We have grief-specific groups running for six weeks each. We learned quickly you can’t put a person who loses their 96-year-old mother with someone who loses their 17-year-old daughter. Grief is not just grief, but grief of any kind is incredibly isolating.

Spirit's Promise
Spirit’s PromiseSam Cox Photography

Sessions are designed for group members to experience connection through grief. We do an exercise called Horse in a Box, where the horse represents grief, and the box represents where you put your grief for the day. The group works together moving the horse by lifting their energy, then having someone give direction to turn the horse and someone else keeping the horse in the box. It’s a team effort of moving grief. Grief will always be there, even in 20 years, with a familiar scent or song. So the box becomes the place where the grief will be, even on days when it’s a steamer trunk filled with pain too heavy to carry, so you just have to lay beside it. Our partnership with East End Hospice pairs the training of licensed social workers with the power of healing through the herd. Once someone experiences it, it can’t be unfelt.

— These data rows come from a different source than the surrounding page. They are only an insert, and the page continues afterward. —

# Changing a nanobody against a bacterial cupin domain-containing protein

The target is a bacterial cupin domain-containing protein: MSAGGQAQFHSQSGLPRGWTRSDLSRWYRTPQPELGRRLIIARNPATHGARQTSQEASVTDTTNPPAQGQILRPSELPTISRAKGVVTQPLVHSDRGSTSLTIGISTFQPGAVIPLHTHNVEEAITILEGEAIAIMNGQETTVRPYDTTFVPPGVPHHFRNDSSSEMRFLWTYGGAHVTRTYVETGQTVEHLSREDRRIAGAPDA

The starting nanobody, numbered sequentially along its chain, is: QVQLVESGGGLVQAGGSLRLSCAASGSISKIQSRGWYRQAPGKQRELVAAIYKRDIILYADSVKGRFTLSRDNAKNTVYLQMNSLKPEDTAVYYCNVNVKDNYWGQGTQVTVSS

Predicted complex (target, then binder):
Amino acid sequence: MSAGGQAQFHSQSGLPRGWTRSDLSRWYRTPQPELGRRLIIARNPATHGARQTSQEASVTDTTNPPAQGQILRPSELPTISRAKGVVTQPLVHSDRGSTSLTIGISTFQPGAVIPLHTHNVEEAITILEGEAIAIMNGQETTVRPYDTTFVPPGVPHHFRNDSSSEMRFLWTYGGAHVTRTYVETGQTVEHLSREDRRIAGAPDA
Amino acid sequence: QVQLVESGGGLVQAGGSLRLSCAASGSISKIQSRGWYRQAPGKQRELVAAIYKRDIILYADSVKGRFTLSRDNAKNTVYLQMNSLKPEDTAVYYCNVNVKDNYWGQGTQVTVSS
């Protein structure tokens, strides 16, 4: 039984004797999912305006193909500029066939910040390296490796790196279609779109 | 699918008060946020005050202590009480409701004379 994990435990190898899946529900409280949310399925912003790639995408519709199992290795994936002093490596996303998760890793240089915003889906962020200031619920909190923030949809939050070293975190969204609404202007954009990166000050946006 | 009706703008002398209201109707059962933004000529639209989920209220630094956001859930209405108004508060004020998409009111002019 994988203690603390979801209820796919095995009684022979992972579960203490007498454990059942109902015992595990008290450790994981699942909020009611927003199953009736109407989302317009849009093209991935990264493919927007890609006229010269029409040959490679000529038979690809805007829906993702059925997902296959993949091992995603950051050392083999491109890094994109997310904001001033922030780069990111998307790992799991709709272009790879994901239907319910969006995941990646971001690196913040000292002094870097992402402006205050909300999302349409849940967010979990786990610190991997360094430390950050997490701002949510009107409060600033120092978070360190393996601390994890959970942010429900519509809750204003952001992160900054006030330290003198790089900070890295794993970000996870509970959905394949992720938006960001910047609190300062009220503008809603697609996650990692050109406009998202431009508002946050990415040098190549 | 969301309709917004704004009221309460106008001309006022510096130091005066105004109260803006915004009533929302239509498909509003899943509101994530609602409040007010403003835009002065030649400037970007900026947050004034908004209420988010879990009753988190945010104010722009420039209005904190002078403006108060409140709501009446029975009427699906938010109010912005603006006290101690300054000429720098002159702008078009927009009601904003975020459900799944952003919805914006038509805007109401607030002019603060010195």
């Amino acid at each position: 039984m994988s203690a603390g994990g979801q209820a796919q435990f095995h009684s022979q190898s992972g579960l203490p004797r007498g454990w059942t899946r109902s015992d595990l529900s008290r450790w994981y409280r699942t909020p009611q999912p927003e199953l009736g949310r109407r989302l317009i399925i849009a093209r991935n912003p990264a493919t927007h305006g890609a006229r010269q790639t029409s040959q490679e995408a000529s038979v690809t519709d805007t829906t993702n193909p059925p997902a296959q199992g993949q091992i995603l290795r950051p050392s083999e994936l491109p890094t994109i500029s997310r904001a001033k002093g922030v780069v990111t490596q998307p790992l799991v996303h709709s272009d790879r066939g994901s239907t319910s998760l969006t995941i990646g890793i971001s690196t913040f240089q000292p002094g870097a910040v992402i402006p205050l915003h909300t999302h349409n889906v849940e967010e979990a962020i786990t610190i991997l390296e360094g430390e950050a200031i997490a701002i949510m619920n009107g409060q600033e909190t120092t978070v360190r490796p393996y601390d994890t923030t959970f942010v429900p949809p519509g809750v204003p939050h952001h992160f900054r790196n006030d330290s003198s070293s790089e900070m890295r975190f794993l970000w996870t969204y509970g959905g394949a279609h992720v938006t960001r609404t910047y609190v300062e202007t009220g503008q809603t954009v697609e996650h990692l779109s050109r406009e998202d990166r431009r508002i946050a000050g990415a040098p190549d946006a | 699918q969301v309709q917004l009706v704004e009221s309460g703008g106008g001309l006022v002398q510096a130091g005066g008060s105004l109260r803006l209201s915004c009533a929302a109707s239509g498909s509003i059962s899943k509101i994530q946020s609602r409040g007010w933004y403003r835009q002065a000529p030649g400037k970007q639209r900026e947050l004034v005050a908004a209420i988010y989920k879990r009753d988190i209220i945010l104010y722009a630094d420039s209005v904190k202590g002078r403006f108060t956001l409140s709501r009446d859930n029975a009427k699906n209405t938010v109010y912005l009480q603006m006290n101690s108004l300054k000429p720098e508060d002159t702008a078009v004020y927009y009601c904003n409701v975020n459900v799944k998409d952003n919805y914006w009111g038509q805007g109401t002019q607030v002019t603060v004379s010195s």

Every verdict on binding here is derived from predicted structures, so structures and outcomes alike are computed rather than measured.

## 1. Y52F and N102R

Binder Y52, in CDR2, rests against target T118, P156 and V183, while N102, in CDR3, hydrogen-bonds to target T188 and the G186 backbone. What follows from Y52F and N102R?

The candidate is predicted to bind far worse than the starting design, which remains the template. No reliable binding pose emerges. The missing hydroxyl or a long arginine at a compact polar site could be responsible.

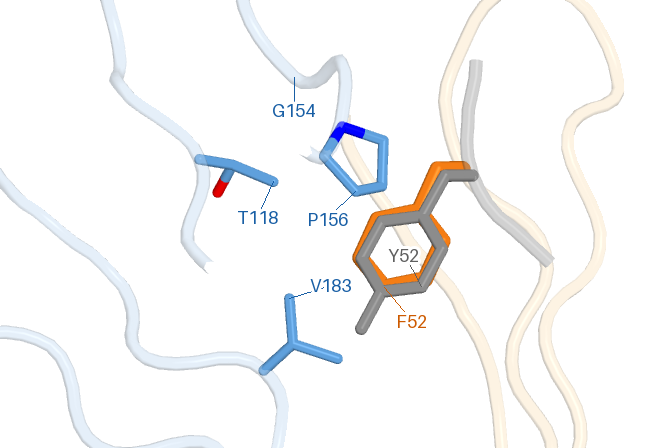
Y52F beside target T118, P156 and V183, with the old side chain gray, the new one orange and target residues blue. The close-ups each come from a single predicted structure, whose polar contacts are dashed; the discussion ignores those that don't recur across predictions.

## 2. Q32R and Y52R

Spirit’s Promise is located at Blossom Hollow Ranch on Sound Avenue (2746) in Riverhead and is home to rescued horses and chickens, ducks, goats, pigs and even cows. It’s run by a handful of staff and over 60 volunteers.

On April 30, they will be hosting the grand opening of their 70-foot indoor round pen, built in honor of a lost loved one of a family who found them through East End Hospice. This event is open to the public, inviting the community to experience the power of the herd. This round pen is the first of its kind on Long Island, allowing Spirit’s Promise to offer one-on-one and group sessions no matter the weather. What a sanctuary of healing Spirit’s Promise has become for both animals and humans alike.